I flip through it and try to make sense of the legalese. I give up and set it aside. “Can you give me the highlights?”
“Certainly. We are an organization created to advance human accomplishment in a most dramatic way.” His eyes catch the light, and they remind me of ice. “We have the ability to merge the consciousness of an exceptional Mentor with that of a very special sixteen-year-old.”

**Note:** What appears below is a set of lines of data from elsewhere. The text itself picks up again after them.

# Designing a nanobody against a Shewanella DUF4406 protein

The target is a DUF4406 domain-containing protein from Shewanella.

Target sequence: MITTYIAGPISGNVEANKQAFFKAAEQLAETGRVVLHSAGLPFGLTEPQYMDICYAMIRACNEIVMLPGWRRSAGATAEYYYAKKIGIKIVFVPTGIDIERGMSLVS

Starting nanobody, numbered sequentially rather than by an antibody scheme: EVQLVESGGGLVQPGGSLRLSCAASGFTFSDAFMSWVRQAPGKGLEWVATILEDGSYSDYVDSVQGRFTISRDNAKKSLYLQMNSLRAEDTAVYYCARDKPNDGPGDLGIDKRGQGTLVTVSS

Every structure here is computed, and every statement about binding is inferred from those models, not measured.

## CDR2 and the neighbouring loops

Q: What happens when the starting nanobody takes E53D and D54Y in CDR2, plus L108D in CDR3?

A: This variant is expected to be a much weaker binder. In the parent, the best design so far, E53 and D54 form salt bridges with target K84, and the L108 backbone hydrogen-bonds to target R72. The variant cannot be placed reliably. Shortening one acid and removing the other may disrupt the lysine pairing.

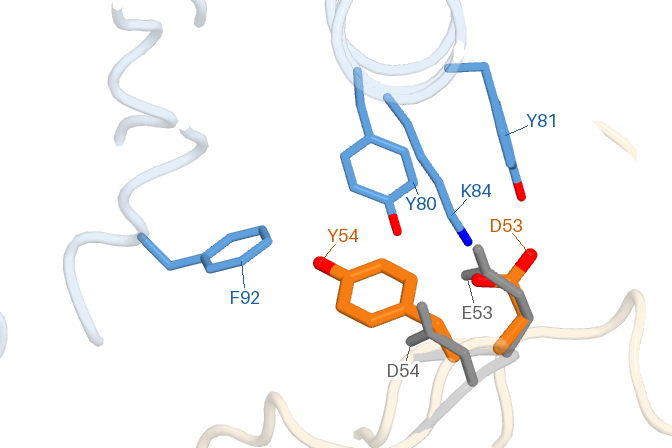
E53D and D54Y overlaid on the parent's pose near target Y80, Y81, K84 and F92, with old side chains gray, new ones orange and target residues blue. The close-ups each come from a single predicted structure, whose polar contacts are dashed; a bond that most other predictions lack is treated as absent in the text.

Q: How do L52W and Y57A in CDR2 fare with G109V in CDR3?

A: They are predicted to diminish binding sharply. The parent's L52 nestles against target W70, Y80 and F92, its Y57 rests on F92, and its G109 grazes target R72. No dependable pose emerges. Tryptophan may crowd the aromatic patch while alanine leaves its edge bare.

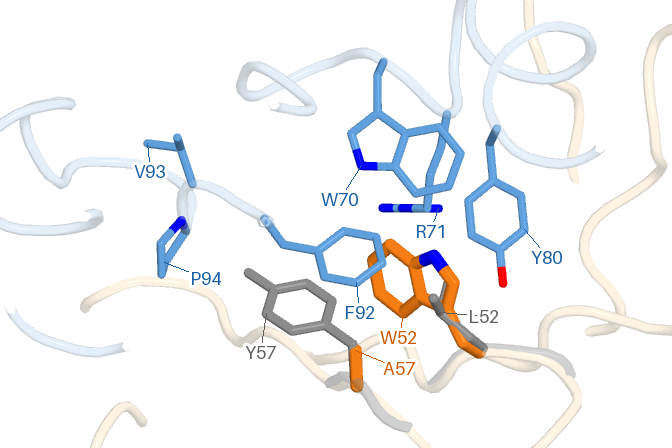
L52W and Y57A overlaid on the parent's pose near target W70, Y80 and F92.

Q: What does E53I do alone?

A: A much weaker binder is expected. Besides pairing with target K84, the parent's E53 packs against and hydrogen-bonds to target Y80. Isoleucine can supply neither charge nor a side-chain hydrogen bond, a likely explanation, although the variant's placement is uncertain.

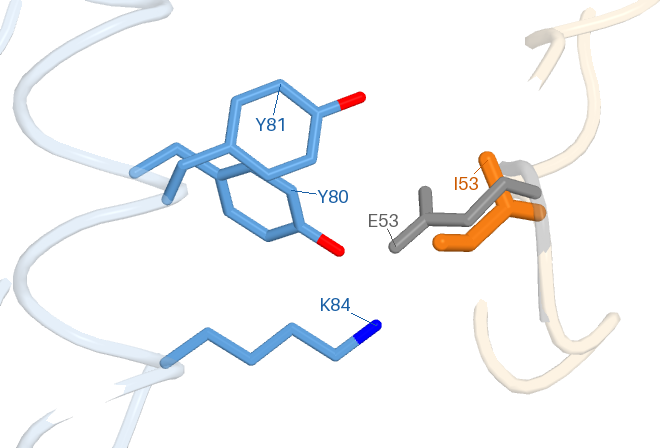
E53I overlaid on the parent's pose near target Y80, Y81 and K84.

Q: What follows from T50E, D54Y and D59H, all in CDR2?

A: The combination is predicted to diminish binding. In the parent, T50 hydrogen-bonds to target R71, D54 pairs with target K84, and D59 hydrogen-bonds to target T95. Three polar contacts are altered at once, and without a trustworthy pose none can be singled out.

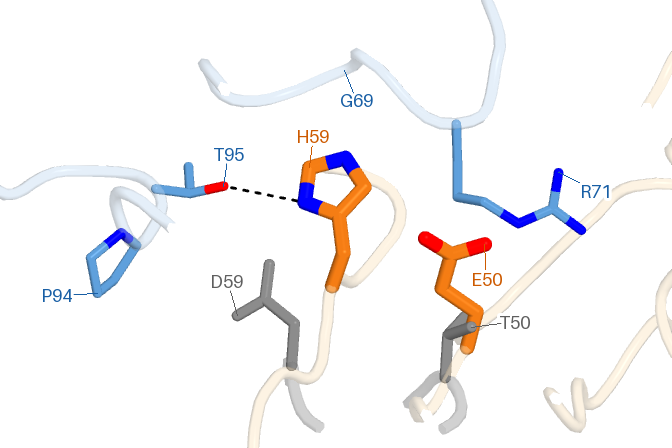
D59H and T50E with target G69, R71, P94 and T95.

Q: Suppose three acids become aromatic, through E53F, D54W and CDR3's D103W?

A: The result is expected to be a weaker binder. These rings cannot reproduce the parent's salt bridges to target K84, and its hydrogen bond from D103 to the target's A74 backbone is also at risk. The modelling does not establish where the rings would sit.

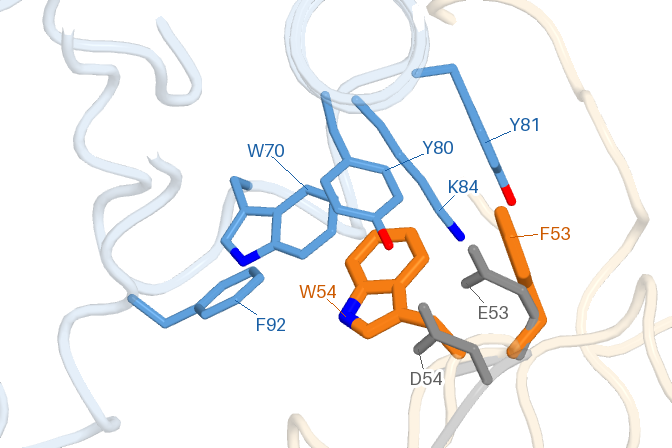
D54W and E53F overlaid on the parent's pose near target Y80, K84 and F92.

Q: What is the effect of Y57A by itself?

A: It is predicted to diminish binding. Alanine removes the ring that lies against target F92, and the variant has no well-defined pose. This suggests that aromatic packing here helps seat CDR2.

“You mean, in here?” I point to my head.
He nods with the seriousness of a judge.
“I’m already using my brain,” I say.
“Although we’ve debunked the myth that humans only use ten percent of their cerebral capacity, you’ve got the bandwidth. Trust me.” He leans forward as if about to tell a secret. “What if I revealed that computer technology is advancing far faster than humans are evolving? Art will soon be produced by artificially intelligent machines—AI. They’re already learning to mass reproduce art, music, and literature that is pleasing to humans based on trends in music downloads, social media postings, and online purchases. You’re our chance to create a revolutionary artist who can maintain the humanity in our art.”

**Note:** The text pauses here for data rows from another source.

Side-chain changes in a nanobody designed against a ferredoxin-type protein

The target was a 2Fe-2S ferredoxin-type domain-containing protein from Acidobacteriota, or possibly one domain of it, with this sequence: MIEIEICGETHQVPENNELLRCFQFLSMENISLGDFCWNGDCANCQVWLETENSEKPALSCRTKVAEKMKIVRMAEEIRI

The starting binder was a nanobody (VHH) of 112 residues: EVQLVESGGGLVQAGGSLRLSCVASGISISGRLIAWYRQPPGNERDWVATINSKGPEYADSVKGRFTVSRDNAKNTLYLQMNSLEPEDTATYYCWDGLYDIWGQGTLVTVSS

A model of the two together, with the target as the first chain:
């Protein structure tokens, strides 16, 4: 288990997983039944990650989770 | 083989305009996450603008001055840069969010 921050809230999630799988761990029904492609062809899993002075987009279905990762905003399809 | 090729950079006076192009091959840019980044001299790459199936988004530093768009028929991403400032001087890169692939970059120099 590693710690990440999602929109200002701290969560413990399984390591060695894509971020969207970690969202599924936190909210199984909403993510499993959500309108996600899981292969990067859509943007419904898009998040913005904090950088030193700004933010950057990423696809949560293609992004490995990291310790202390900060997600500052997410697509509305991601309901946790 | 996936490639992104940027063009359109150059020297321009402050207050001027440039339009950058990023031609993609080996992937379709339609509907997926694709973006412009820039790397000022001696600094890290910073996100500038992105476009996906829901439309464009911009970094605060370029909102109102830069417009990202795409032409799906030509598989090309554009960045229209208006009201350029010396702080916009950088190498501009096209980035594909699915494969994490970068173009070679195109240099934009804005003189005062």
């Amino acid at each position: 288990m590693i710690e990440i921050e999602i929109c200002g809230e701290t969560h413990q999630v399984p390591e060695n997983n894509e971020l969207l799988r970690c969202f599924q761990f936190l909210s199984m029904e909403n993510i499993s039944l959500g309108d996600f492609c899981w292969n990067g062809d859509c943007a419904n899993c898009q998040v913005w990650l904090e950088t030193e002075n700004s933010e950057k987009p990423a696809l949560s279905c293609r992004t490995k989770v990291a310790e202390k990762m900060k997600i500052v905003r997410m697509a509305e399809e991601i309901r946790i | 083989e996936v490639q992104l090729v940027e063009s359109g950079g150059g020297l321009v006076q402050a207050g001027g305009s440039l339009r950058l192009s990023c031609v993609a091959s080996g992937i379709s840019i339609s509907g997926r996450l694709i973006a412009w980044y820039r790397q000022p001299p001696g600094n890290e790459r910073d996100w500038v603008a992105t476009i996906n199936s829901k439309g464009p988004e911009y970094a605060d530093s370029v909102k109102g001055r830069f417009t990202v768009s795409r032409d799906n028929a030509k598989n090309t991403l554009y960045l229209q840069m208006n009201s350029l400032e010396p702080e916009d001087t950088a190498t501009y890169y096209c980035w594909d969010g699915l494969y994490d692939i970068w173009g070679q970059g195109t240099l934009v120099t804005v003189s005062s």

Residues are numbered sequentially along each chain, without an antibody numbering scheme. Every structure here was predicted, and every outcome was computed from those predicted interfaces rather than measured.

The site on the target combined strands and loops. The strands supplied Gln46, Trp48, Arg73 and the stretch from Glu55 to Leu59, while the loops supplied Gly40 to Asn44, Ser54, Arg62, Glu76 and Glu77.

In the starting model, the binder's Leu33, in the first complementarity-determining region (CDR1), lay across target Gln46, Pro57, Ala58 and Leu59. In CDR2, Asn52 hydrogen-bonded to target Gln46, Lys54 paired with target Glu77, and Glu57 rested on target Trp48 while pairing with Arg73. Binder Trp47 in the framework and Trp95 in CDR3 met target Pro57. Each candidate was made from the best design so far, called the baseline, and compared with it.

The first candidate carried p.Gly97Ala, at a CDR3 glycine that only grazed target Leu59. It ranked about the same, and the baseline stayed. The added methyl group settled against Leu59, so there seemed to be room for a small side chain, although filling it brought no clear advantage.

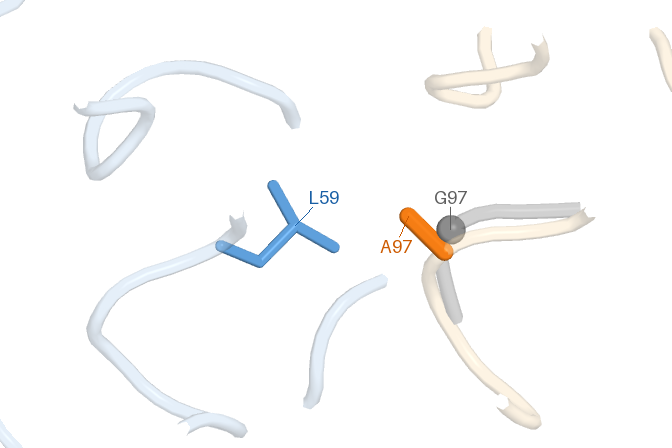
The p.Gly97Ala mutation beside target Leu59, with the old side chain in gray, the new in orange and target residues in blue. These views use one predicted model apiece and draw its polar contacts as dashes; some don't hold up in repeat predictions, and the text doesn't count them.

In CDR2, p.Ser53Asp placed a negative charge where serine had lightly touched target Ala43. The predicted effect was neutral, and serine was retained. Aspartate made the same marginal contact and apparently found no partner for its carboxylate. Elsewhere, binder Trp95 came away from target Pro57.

“A computer doesn’t have emotions. When I paint, I try to make people feel something.”
Mr. Blue smirks. “But the problem is, nothing you paint lasts, Kevin. Or should I call you Orfyn?”
My skin crawls. How long have they been watching me?
“The Mentor we chose for you has one of the greatest creative minds of this generation.”
“What’s his name?” I ask.
“He’s known as Bat.”
It’s a cool street name, though I doubt he ever needed to hide out in alleys to paint.
Mr. Blue points to the document. “Sign this and change your life. Or don’t. It’s up to you.”
“What happens if I say no?”
“The Darwin Corporation will remain your legal guardian, but you’ll lose the once-in-a-lifetime opportunity to become one of humanity’s greatest hopes.”
So basically, he’s saying I’m stuck here either way. “Will I always be locked up?”
“That depends on your choices.”
I wait for him to crack a smile. He doesn’t.
I break eye contact and flip to the last page. There’s one short paragraph stating that I’ve read the forty-one-page document (which I haven’t), I understand the risks (which I don’t), and I buy into the idea that two minds are better than one (or something like that). At the bottom, there’s a line with my name printed below it.
“Is it dangerous?” I ask, really wishing my voice hadn’t cracked.
Mr. Blue hesitates, and for a moment he almost appears human. “Every medical procedure has its risks, but the end result could change the world. And you’ll be one of the few who have the ability to change it.”
What if I could become the next Michelangelo? I’ve been given the chance to create art that makes a difference. For now, and even hundreds of years to come. “What else can you tell me about Bat?”
“He’s very successful,” Mr. Blue says, taking a pen from his suit pocket. “And he’s dying.”
“Can you give me a little more than that?”
“He specifically chose you.”
Nobody has ever chosen me.
I grab Mr. Blue’s pen and sign the document using the name I’m adopting. If I’m going to share my brain with someone and become a ground-breaking artist, I’m doing it as Orfyn.